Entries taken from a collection
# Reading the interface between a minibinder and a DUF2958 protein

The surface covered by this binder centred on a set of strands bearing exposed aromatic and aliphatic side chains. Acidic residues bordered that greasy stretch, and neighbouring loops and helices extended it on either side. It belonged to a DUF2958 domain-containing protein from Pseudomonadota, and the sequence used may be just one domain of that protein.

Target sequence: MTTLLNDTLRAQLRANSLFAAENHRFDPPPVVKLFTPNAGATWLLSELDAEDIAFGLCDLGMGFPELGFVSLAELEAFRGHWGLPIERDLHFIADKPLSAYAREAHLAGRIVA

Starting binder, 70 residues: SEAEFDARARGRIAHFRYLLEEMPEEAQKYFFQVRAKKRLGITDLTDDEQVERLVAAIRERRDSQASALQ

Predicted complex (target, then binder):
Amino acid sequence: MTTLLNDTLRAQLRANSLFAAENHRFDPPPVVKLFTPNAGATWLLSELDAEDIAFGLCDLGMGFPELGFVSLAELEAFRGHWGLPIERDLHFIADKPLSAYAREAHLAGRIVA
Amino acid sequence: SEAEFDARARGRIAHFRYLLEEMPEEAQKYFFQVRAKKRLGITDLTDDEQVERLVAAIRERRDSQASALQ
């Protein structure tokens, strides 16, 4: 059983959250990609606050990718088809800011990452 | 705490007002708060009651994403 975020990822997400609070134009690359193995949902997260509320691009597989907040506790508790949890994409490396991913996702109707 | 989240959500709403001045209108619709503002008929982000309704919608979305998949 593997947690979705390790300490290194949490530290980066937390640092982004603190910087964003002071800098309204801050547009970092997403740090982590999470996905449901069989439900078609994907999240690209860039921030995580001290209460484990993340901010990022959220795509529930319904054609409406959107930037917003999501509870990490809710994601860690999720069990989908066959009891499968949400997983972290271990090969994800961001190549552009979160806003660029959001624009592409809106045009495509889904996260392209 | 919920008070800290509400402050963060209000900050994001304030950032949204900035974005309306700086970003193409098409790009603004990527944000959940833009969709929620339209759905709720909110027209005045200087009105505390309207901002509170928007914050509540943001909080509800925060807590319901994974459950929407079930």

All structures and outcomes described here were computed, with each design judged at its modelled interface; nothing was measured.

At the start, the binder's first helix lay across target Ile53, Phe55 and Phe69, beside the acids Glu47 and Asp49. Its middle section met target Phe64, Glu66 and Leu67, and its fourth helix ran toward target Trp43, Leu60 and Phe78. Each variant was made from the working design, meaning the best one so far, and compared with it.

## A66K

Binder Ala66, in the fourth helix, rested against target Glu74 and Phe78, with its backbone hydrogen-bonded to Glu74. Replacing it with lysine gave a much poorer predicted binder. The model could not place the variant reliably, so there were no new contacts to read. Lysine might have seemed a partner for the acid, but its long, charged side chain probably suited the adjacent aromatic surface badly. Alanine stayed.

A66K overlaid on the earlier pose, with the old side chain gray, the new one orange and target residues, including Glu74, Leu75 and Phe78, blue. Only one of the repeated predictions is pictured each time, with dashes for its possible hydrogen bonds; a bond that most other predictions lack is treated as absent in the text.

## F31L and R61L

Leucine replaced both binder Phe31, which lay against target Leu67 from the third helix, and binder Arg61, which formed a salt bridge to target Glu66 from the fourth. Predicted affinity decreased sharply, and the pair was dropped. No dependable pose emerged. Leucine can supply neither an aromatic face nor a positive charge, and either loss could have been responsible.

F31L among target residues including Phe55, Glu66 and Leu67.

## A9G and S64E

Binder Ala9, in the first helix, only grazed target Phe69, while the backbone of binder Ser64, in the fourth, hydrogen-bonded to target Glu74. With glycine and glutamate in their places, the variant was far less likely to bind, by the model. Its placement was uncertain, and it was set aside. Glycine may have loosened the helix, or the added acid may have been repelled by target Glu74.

==

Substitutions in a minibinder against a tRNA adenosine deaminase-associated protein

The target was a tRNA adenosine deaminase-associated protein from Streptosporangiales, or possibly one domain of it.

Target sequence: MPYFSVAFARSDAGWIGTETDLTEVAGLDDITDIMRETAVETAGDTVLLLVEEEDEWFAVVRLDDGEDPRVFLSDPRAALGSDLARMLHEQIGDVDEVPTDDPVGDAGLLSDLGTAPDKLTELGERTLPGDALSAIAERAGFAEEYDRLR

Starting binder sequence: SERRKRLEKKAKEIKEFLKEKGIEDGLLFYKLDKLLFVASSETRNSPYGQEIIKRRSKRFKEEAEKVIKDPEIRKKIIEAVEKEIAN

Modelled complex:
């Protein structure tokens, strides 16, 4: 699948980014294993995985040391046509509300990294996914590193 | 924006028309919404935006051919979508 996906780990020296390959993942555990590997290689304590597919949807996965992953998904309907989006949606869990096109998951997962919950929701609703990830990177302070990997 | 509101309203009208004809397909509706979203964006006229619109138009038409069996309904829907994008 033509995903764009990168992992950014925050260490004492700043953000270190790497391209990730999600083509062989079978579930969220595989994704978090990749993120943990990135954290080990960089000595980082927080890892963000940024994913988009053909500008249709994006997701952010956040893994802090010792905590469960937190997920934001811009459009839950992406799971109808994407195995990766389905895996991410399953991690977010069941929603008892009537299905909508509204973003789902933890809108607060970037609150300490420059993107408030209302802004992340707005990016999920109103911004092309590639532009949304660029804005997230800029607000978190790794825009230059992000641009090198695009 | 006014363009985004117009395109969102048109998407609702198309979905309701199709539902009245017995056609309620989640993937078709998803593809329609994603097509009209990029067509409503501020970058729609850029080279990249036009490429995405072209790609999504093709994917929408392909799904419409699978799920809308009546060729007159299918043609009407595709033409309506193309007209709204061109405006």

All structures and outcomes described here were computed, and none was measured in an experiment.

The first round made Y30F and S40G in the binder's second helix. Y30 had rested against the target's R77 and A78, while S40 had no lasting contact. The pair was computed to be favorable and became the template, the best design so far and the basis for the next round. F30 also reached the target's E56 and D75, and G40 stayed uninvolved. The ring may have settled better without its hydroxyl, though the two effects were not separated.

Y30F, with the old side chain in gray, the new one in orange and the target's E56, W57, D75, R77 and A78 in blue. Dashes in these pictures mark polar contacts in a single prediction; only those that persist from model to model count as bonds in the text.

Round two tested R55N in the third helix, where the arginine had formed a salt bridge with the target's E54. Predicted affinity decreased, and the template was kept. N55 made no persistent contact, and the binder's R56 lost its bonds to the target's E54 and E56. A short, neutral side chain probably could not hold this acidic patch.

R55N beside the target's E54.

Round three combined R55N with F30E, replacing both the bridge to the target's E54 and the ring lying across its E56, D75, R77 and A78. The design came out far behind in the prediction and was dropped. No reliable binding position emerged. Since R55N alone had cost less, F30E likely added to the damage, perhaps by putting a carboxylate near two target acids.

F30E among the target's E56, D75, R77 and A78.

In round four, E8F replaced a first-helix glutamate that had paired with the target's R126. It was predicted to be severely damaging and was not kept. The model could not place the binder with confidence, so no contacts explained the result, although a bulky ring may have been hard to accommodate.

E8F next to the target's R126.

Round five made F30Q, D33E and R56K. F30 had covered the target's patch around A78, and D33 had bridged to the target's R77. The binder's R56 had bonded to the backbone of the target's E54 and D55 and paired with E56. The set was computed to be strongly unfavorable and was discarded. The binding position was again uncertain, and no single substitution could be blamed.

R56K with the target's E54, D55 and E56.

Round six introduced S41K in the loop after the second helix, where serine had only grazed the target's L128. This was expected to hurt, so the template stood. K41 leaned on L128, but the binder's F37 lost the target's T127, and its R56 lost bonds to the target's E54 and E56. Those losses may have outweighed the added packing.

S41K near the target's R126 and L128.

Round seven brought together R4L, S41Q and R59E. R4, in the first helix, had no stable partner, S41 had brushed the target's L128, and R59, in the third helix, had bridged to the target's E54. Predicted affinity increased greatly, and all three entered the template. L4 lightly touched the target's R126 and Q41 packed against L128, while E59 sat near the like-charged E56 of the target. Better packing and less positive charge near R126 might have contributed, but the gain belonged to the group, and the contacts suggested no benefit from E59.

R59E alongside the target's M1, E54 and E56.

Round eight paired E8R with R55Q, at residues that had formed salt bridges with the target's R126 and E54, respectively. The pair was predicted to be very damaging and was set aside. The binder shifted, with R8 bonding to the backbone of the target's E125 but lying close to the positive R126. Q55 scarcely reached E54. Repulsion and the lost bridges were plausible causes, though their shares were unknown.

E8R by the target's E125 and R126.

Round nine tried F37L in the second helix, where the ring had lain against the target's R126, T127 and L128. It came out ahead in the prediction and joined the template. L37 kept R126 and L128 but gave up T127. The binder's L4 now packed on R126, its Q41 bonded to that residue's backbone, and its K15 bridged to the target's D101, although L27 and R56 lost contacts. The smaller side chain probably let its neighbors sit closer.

▶ **Exercise brief**
Would you retype the lines above from the one with "F30E among the" down to the one with "E8F next to the target's R126.", word for word, both ends included and no other lines?

▶ **Problem solution**
F30E among the target's E56, D75, R77 and A78.

In round four, E8F replaced a first-helix glutamate that had paired with the target's R126. It was predicted to be severely damaging and was not kept. The model could not place the binder with confidence, so no contacts explained the result, although a bulky ring may have been hard to accommodate.

E8F next to the target's R126.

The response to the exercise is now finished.